## [Task details]
Below are some records; copy them word for word and drop the pictures.

─── Exercise input

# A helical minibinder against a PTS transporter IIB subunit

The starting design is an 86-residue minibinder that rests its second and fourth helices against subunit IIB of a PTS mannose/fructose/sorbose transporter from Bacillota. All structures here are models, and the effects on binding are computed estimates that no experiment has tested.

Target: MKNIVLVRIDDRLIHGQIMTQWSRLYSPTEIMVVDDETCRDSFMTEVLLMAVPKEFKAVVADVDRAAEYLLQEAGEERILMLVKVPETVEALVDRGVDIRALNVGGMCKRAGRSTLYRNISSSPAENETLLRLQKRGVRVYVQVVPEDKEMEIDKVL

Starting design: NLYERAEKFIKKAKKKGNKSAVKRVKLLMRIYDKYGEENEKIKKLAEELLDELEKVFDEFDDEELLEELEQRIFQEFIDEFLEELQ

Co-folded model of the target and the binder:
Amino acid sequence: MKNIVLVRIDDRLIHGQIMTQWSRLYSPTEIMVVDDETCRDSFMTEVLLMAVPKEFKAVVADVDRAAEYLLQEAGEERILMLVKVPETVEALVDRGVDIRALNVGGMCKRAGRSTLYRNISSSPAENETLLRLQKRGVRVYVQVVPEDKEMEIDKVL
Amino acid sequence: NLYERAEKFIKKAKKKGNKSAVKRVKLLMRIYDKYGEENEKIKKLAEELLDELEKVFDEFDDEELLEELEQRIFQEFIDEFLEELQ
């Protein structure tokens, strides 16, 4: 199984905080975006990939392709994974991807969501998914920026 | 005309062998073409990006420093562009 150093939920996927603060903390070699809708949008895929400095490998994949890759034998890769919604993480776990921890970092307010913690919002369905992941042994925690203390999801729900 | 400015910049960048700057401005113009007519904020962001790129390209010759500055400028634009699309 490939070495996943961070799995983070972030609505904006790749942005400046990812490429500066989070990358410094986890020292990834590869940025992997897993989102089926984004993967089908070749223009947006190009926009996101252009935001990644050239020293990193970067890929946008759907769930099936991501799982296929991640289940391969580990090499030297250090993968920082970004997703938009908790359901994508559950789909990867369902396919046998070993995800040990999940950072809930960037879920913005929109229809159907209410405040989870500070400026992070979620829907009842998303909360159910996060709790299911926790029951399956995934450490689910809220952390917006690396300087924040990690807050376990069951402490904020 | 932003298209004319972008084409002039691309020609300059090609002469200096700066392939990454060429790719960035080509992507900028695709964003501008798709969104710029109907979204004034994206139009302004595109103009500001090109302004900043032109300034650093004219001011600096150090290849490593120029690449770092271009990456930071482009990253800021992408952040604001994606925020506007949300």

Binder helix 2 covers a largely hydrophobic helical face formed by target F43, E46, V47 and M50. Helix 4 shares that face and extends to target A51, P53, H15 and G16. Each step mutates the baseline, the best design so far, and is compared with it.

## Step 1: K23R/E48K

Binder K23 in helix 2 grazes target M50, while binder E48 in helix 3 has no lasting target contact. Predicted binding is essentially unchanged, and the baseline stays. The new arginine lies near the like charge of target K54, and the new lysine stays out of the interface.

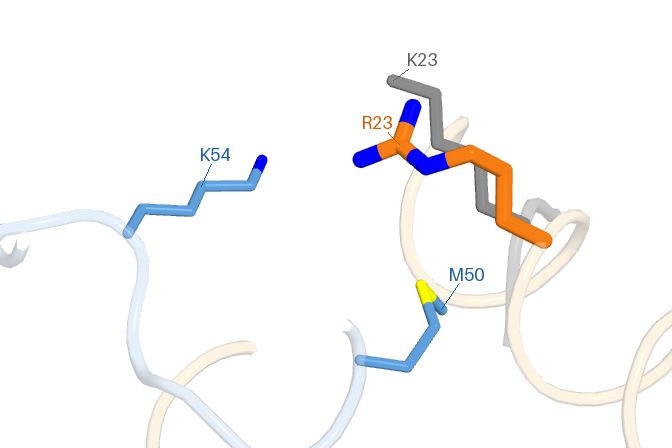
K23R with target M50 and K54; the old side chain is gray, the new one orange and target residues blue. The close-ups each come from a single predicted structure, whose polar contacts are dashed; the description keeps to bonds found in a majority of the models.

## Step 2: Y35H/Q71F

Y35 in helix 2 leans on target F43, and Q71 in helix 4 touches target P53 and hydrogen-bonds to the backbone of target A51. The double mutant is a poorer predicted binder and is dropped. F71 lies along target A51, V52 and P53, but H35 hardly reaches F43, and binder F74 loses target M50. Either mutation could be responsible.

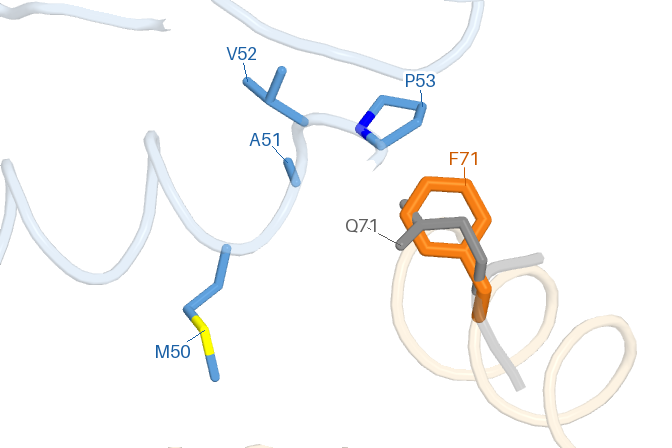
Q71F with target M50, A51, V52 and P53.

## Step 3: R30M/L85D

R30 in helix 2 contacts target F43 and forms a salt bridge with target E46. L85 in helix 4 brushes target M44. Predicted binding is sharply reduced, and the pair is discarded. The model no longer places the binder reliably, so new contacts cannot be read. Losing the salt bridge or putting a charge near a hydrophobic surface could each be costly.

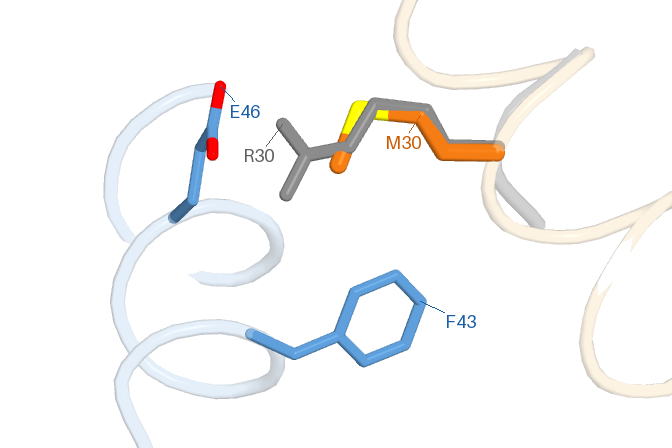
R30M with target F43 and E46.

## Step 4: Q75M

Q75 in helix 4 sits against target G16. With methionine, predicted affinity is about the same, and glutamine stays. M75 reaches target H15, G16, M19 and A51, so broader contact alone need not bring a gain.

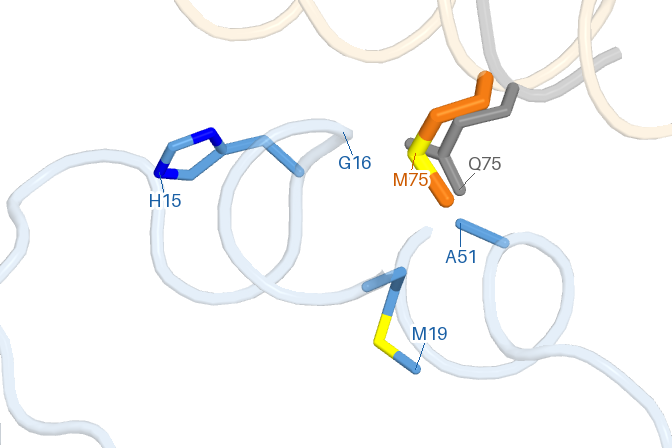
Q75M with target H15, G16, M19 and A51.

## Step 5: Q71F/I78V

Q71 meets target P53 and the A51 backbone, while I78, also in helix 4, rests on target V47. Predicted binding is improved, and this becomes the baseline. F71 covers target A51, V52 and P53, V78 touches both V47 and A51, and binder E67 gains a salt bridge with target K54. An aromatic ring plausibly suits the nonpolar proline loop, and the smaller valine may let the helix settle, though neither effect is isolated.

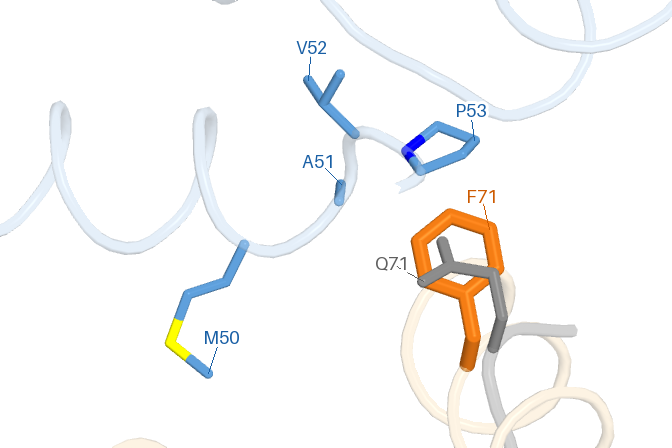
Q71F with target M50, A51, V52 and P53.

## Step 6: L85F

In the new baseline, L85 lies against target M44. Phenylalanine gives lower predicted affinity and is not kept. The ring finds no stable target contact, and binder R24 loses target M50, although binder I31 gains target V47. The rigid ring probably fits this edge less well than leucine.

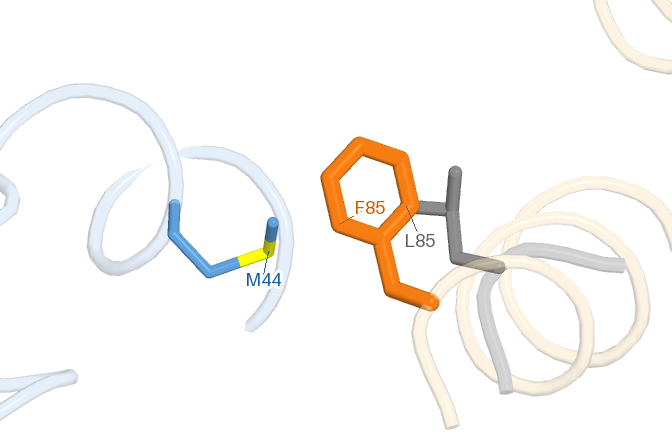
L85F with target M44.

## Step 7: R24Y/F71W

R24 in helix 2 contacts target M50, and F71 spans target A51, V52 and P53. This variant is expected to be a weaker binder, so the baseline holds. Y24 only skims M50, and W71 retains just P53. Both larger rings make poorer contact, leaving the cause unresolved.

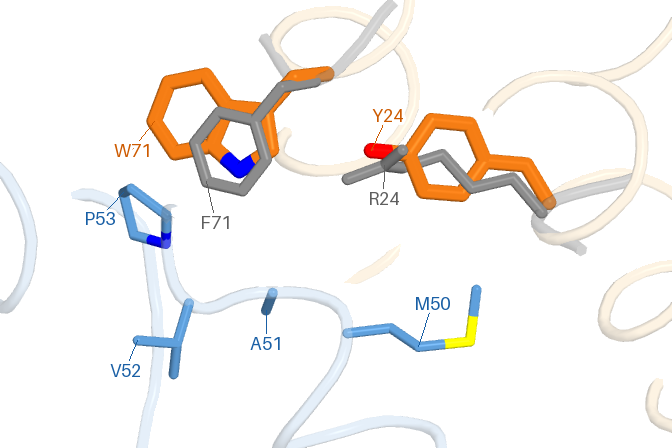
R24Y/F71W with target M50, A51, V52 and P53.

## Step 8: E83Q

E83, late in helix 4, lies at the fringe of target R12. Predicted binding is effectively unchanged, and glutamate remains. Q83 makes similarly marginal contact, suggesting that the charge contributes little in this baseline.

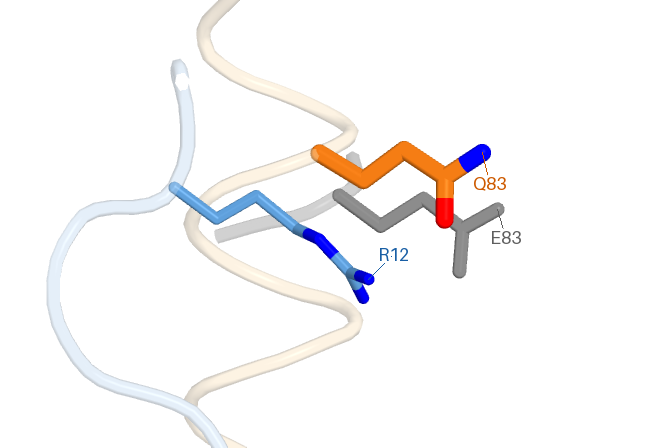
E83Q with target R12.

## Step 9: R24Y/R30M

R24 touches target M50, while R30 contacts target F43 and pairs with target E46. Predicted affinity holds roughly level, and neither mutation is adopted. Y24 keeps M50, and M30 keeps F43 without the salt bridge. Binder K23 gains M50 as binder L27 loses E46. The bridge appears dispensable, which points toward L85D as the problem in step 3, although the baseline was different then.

──────

## [Exercise response]
# A helical minibinder against a PTS transporter IIB subunit

The starting design is an 86-residue minibinder that rests its second and fourth helices against subunit IIB of a PTS mannose/fructose/sorbose transporter from Bacillota. All structures here are models, and the effects on binding are computed estimates that no experiment has tested.

Target: MKNIVLVRIDDRLIHGQIMTQWSRLYSPTEIMVVDDETCRDSFMTEVLLMAVPKEFKAVVADVDRAAEYLLQEAGEERILMLVKVPETVEALVDRGVDIRALNVGGMCKRAGRSTLYRNISSSPAENETLLRLQKRGVRVYVQVVPEDKEMEIDKVL

Starting design: NLYERAEKFIKKAKKKGNKSAVKRVKLLMRIYDKYGEENEKIKKLAEELLDELEKVFDEFDDEELLEELEQRIFQEFIDEFLEELQ

Co-folded model of the target and the binder:
Amino acid sequence: MKNIVLVRIDDRLIHGQIMTQWSRLYSPTEIMVVDDETCRDSFMTEVLLMAVPKEFKAVVADVDRAAEYLLQEAGEERILMLVKVPETVEALVDRGVDIRALNVGGMCKRAGRSTLYRNISSSPAENETLLRLQKRGVRVYVQVVPEDKEMEIDKVL
Amino acid sequence: NLYERAEKFIKKAKKKGNKSAVKRVKLLMRIYDKYGEENEKIKKLAEELLDELEKVFDEFDDEELLEELEQRIFQEFIDEFLEELQ
């Protein structure tokens, strides 16, 4: 199984905080975006990939392709994974991807969501998914920026 | 005309062998073409990006420093562009 150093939920996927603060903390070699809708949008895929400095490998994949890759034998890769919604993480776990921890970092307010913690919002369905992941042994925690203390999801729900 | 400015910049960048700057401005113009007519904020962001790129390209010759500055400028634009699309 490939070495996943961070799995983070972030609505904006790749942005400046990812490429500066989070990358410094986890020292990834590869940025992997897993989102089926984004993967089908070749223009947006190009926009996101252009935001990644050239020293990193970067890929946008759907769930099936991501799982296929991640289940391969580990090499030297250090993968920082970004997703938009908790359901994508559950789909990867369902396919046998070993995800040990999940950072809930960037879920913005929109229809159907209410405040989870500070400026992070979620829907009842998303909360159910996060709790299911926790029951399956995934450490689910809220952390917006690396300087924040990690807050376990069951402490904020 | 932003298209004319972008084409002039691309020609300059090609002469200096700066392939990454060429790719960035080509992507900028695709964003501008798709969104710029109907979204004034994206139009302004595109103009500001090109302004900043032109300034650093004219001011600096150090290849490593120029690449770092271009990456930071482009990253800021992408952040604001994606925020506007949300």

Binder helix 2 covers a largely hydrophobic helical face formed by target F43, E46, V47 and M50. Helix 4 shares that face and extends to target A51, P53, H15 and G16. Each step mutates the baseline, the best design so far, and is compared with it.

## Step 1: K23R/E48K

Binder K23 in helix 2 grazes target M50, while binder E48 in helix 3 has no lasting target contact. Predicted binding is essentially unchanged, and the baseline stays. The new arginine lies near the like charge of target K54, and the new lysine stays out of the interface.

K23R with target M50 and K54; the old side chain is gray, the new one orange and target residues blue. The close-ups each come from a single predicted structure, whose polar contacts are dashed; the description keeps to bonds found in a majority of the models.

## Step 2: Y35H/Q71F

Y35 in helix 2 leans on target F43, and Q71 in helix 4 touches target P53 and hydrogen-bonds to the backbone of target A51. The double mutant is a poorer predicted binder and is dropped. F71 lies along target A51, V52 and P53, but H35 hardly reaches F43, and binder F74 loses target M50. Either mutation could be responsible.

Q71F with target M50, A51, V52 and P53.

## Step 3: R30M/L85D

R30 in helix 2 contacts target F43 and forms a salt bridge with target E46. L85 in helix 4 brushes target M44. Predicted binding is sharply reduced, and the pair is discarded. The model no longer places the binder reliably, so new contacts cannot be read. Losing the salt bridge or putting a charge near a hydrophobic surface could each be costly.

R30M with target F43 and E46.

## Step 4: Q75M

Q75 in helix 4 sits against target G16. With methionine, predicted affinity is about the same, and glutamine stays. M75 reaches target H15, G16, M19 and A51, so broader contact alone need not bring a gain.

Q75M with target H15, G16, M19 and A51.

## Step 5: Q71F/I78V

Q71 meets target P53 and the A51 backbone, while I78, also in helix 4, rests on target V47. Predicted binding is improved, and this becomes the baseline. F71 covers target A51, V52 and P53, V78 touches both V47 and A51, and binder E67 gains a salt bridge with target K54. An aromatic ring plausibly suits the nonpolar proline loop, and the smaller valine may let the helix settle, though neither effect is isolated.

Q71F with target M50, A51, V52 and P53.

## Step 6: L85F

In the new baseline, L85 lies against target M44. Phenylalanine gives lower predicted affinity and is not kept. The ring finds no stable target contact, and binder R24 loses target M50, although binder I31 gains target V47. The rigid ring probably fits this edge less well than leucine.

L85F with target M44.

## Step 7: R24Y/F71W

R24 in helix 2 contacts target M50, and F71 spans target A51, V52 and P53. This variant is expected to be a weaker binder, so the baseline holds. Y24 only skims M50, and W71 retains just P53. Both larger rings make poorer contact, leaving the cause unresolved.

R24Y/F71W with target M50, A51, V52 and P53.

## Step 8: E83Q

E83, late in helix 4, lies at the fringe of target R12. Predicted binding is effectively unchanged, and glutamate remains. Q83 makes similarly marginal contact, suggesting that the charge contributes little in this baseline.

E83Q with target R12.

## Step 9: R24Y/R30M

R24 touches target M50, while R30 contacts target F43 and pairs with target E46. Predicted affinity holds roughly level, and neither mutation is adopted. Y24 keeps M50, and M30 keeps F43 without the salt bridge. Binder K23 gains M50 as binder L27 loses E46. The bridge appears dispensable, which points toward L85D as the problem in step 3, although the baseline was different then.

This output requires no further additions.